## Try it
Across the records that follow, how many lines contain the string "predictions"? Answer with the number only.

(Extracted records)

##############################

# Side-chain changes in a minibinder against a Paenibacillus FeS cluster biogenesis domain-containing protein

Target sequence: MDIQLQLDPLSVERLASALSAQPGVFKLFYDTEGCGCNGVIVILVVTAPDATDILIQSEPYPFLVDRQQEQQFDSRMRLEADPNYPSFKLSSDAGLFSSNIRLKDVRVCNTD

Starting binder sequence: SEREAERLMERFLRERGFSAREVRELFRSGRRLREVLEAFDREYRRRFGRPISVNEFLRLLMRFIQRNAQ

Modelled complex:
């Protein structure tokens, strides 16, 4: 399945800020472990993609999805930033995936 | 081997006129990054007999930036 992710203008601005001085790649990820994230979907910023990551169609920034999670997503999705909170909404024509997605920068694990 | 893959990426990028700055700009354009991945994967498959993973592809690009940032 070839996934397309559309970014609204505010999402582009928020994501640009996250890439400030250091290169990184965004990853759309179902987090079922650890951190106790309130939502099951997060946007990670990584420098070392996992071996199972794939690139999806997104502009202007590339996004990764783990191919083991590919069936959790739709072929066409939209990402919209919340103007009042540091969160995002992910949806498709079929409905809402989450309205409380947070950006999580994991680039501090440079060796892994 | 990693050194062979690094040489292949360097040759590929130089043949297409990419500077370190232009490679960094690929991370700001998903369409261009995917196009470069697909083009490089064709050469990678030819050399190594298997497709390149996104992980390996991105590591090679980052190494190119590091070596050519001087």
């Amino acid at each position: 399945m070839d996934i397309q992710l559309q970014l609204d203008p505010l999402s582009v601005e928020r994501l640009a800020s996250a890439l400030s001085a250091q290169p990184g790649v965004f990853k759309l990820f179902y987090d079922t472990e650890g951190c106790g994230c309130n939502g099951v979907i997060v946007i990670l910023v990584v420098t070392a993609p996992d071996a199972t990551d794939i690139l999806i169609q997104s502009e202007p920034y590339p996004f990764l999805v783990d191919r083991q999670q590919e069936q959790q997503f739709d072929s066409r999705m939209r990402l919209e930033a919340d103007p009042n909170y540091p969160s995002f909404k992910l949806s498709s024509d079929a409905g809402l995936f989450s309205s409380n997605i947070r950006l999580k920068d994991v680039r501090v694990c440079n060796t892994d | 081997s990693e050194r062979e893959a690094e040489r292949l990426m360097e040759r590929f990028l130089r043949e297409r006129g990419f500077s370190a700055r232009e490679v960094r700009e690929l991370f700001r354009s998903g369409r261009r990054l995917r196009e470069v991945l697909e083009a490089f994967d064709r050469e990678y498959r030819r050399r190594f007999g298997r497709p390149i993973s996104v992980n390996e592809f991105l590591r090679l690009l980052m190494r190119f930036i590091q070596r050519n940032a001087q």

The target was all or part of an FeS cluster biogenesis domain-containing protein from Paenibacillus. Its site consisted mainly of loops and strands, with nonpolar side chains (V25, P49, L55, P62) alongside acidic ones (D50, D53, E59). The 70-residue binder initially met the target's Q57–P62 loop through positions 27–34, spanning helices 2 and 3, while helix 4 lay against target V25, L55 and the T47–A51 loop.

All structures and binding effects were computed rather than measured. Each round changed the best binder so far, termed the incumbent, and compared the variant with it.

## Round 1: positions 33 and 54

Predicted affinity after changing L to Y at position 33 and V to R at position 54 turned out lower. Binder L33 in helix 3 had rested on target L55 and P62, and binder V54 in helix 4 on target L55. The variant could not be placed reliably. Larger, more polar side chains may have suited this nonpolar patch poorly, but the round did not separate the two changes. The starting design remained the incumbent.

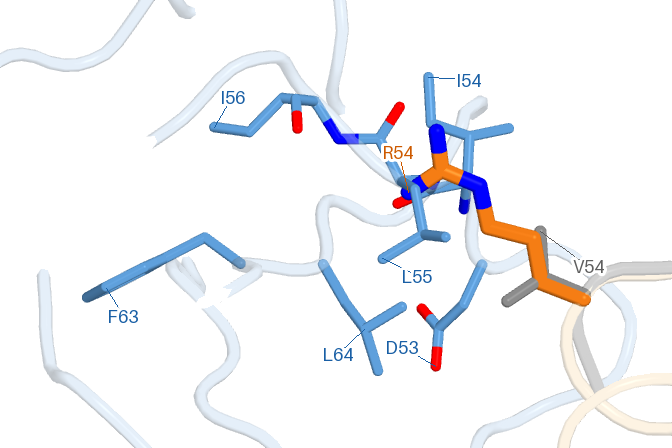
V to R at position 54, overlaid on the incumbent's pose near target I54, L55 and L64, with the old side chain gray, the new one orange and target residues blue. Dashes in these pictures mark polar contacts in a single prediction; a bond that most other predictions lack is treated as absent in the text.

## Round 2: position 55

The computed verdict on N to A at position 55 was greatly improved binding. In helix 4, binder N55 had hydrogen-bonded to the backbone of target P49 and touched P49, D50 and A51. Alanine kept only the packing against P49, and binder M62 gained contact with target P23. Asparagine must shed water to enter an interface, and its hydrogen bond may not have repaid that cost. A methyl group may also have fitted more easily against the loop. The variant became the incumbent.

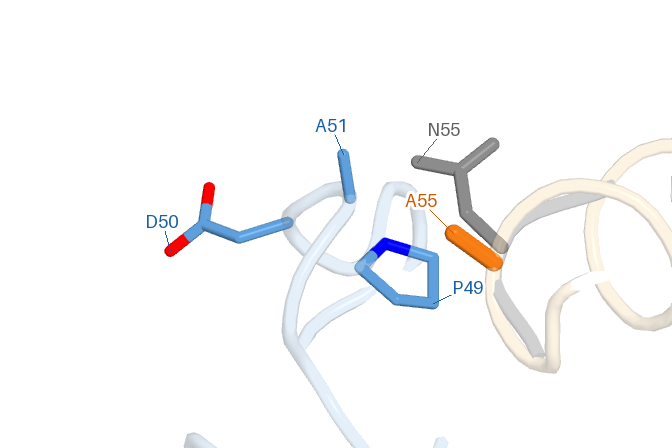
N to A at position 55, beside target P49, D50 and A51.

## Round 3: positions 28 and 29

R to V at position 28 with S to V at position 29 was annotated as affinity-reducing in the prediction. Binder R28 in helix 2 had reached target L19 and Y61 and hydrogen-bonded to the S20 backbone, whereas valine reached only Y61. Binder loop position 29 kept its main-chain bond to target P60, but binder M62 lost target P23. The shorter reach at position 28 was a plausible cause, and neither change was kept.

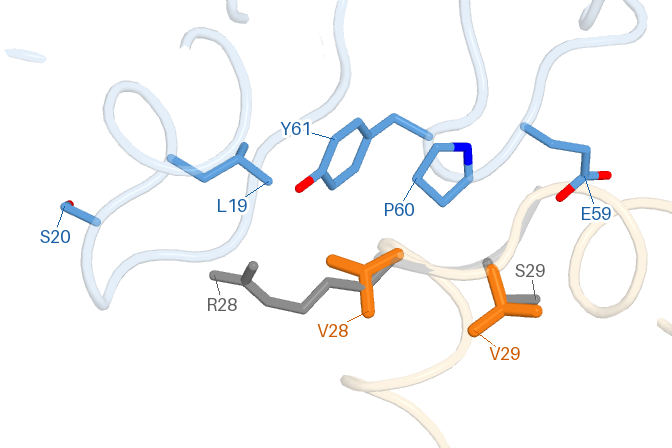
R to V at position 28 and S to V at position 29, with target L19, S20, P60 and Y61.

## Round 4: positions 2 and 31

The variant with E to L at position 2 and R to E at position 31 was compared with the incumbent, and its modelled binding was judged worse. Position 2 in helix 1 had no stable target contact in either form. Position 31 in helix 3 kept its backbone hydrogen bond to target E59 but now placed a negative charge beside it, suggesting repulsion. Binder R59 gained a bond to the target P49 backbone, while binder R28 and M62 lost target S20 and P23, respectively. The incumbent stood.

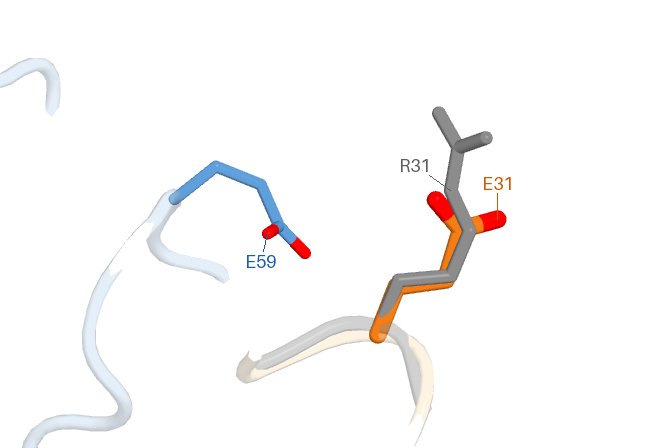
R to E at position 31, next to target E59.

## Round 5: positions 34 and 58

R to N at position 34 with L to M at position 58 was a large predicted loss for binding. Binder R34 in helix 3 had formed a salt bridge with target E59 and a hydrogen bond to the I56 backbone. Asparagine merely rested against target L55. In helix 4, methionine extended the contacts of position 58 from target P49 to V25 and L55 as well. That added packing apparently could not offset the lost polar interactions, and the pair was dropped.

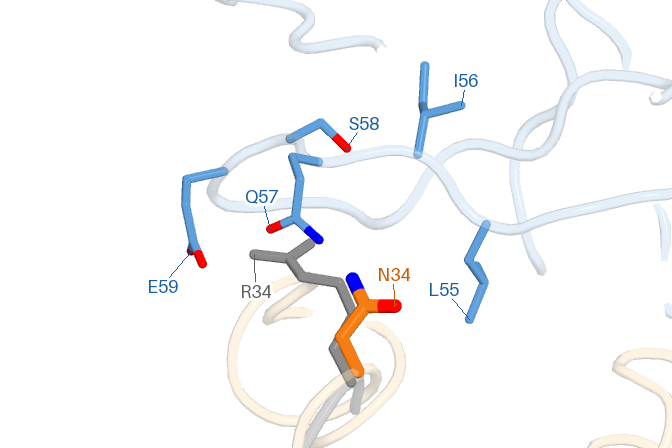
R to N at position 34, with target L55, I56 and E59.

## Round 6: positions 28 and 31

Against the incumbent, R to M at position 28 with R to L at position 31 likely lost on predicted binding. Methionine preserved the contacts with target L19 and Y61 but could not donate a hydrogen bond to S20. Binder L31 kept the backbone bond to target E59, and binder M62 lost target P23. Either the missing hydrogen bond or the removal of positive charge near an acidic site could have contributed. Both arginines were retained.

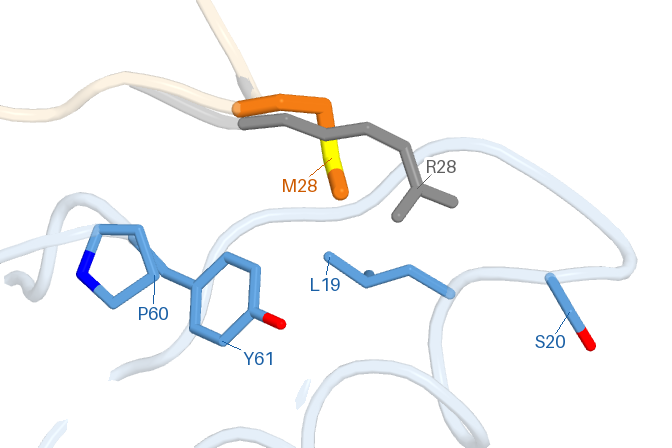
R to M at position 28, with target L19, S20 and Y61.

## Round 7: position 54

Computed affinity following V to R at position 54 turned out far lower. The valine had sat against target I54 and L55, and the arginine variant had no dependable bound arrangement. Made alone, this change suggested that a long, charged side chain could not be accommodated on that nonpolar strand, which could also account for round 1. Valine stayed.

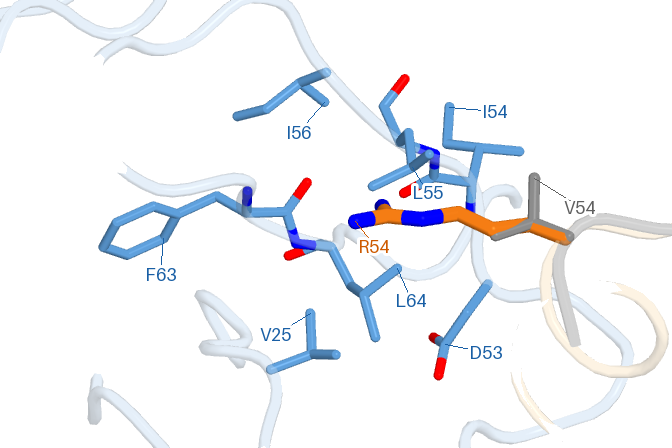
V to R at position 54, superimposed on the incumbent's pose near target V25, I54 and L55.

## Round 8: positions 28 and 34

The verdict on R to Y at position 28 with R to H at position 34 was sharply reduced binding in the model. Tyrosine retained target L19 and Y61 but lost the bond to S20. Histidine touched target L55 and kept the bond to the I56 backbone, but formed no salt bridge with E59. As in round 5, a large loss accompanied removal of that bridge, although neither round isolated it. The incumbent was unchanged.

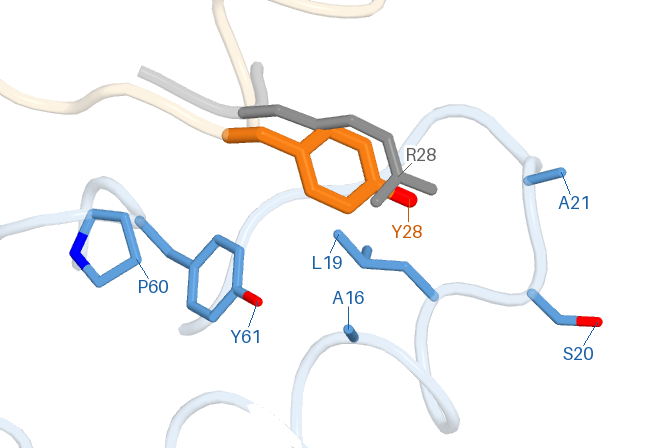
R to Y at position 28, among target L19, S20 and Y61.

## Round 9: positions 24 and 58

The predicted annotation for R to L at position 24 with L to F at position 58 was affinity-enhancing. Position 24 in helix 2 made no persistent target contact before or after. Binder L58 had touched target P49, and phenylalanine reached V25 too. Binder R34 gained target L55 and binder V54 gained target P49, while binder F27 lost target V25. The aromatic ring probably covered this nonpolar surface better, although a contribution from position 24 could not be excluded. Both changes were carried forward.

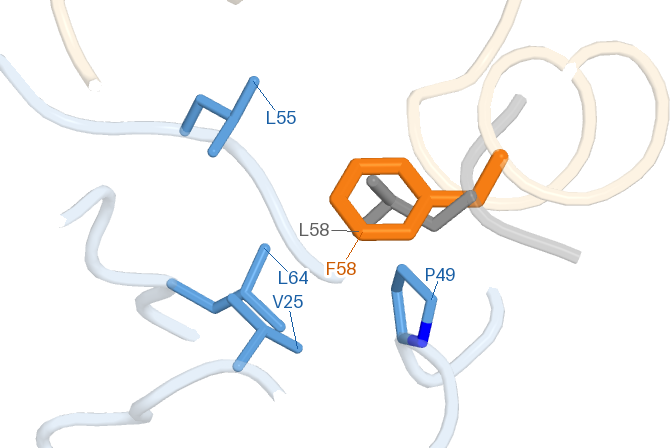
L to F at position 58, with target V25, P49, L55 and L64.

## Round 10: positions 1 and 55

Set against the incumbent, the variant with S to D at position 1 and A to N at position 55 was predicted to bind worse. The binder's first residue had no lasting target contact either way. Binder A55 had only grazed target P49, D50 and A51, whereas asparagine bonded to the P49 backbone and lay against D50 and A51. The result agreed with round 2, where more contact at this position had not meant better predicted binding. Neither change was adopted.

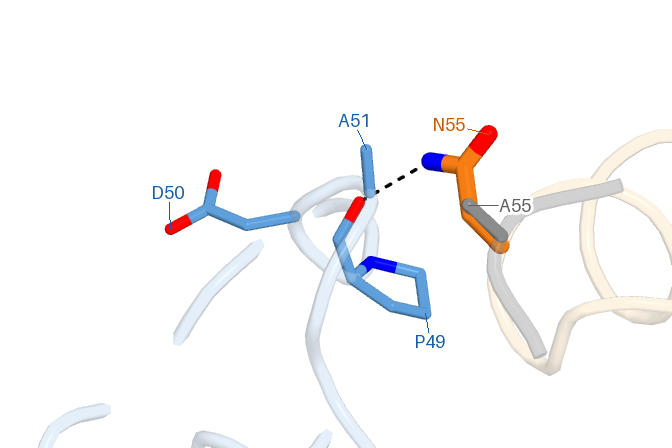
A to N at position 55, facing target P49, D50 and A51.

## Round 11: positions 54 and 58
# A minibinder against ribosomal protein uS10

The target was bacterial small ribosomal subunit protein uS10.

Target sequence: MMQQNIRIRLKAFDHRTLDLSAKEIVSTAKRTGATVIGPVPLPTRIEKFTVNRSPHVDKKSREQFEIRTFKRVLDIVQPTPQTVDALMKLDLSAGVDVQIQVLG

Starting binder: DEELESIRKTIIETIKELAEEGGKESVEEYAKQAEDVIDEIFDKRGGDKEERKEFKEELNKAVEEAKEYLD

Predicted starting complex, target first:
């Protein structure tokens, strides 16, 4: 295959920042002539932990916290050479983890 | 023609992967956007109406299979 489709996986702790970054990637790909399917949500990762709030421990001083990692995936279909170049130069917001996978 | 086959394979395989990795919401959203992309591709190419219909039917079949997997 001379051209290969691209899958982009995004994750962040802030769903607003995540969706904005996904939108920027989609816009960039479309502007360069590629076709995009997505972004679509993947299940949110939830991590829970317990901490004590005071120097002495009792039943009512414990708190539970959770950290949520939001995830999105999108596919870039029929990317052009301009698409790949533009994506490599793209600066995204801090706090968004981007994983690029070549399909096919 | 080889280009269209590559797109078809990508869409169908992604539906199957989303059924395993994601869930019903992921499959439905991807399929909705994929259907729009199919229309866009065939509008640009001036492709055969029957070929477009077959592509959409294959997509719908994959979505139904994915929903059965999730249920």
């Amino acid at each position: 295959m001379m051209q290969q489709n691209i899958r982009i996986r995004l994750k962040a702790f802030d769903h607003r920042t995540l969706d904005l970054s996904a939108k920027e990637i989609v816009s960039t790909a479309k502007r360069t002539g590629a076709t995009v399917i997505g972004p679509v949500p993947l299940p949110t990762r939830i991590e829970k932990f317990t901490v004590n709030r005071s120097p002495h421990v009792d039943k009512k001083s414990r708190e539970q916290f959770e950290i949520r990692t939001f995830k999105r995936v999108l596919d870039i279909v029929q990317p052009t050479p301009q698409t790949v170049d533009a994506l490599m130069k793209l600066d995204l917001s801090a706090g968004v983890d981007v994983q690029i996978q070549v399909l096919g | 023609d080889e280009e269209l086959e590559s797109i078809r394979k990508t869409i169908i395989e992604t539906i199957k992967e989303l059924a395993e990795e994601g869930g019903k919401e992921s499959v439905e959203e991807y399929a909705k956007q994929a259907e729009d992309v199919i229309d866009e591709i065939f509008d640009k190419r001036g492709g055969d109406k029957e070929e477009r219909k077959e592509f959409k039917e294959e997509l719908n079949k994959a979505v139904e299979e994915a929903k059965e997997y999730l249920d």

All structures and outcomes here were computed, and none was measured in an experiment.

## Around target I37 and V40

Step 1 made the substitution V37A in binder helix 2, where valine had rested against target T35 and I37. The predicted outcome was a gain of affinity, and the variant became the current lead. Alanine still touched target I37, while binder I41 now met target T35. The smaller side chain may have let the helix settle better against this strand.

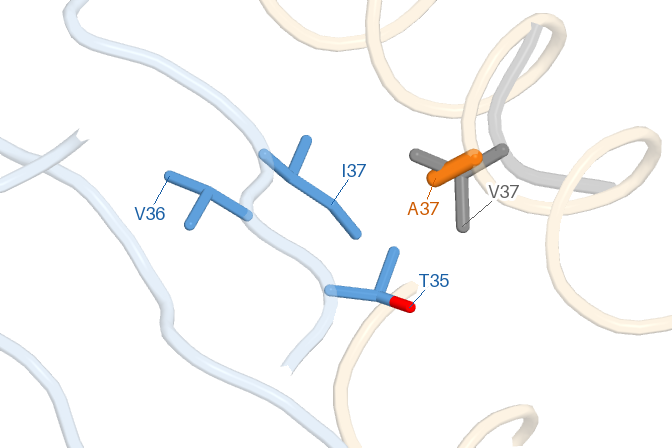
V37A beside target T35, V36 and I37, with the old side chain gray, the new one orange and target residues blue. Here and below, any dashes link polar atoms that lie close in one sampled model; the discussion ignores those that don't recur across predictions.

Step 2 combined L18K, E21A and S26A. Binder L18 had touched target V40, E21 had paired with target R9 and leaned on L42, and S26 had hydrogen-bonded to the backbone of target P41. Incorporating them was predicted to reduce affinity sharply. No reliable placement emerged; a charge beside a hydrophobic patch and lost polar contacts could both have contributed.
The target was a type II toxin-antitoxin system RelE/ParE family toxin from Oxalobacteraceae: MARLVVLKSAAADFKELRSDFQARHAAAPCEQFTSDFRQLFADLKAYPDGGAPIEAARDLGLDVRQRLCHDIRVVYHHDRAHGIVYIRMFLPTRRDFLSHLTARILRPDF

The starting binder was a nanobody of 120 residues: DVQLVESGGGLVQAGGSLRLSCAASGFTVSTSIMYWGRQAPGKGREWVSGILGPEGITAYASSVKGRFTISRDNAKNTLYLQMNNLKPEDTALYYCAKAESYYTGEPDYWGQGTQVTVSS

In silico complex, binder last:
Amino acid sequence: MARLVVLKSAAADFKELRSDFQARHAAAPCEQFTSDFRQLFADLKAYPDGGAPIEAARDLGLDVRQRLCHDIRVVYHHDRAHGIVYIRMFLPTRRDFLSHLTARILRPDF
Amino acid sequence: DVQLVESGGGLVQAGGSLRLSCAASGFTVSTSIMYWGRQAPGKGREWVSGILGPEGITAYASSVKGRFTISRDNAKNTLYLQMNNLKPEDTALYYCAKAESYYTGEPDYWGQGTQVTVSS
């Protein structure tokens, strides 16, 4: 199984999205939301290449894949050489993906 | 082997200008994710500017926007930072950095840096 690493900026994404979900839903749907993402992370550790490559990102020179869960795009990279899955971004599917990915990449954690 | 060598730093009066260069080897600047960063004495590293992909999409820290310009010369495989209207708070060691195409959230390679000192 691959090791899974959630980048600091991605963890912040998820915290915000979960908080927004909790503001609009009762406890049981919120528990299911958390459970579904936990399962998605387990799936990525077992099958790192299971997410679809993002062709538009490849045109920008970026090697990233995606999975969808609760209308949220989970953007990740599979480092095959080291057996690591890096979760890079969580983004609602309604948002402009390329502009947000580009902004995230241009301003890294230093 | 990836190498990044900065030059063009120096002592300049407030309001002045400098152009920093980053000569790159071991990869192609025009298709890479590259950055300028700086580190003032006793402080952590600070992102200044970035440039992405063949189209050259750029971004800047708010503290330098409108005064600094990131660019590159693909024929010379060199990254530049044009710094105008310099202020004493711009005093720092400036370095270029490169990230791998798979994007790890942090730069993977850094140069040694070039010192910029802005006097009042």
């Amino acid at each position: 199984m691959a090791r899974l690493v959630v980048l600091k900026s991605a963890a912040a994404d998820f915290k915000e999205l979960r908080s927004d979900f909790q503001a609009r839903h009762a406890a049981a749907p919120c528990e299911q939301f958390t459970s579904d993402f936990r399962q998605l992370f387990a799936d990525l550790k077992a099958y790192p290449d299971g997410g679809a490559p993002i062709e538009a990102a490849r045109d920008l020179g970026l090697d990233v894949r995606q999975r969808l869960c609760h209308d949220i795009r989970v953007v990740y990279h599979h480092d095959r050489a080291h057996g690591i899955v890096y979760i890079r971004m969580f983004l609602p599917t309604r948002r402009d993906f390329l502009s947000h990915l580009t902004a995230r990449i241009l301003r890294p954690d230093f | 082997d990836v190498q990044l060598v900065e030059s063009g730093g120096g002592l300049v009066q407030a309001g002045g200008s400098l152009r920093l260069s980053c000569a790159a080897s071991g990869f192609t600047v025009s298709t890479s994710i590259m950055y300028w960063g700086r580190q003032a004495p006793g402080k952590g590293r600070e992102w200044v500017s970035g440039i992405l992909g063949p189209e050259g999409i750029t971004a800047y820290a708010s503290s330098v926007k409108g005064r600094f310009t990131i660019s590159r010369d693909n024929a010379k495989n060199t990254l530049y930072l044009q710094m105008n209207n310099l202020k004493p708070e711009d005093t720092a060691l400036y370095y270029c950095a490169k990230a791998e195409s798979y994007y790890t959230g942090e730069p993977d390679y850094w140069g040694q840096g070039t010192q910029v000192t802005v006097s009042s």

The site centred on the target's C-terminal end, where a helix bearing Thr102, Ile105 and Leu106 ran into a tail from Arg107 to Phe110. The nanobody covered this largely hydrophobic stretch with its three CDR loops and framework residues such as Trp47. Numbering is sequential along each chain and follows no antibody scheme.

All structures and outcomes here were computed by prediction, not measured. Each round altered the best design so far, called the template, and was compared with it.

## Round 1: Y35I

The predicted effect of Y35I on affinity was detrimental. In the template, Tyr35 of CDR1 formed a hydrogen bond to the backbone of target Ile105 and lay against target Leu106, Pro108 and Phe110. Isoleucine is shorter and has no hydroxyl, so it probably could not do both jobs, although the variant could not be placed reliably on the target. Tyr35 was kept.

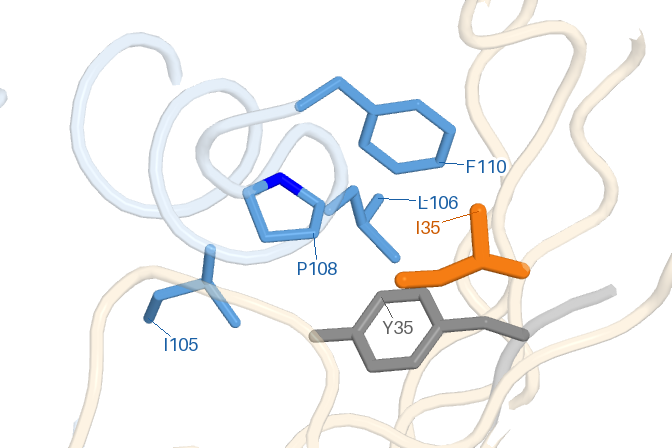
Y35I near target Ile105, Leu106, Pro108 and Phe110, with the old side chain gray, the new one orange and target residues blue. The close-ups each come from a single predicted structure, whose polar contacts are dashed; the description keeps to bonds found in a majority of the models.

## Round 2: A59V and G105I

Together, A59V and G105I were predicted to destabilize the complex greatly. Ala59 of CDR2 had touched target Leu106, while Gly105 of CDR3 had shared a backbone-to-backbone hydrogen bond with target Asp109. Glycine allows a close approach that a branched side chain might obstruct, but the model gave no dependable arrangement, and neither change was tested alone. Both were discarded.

##############################

## Problem solution
2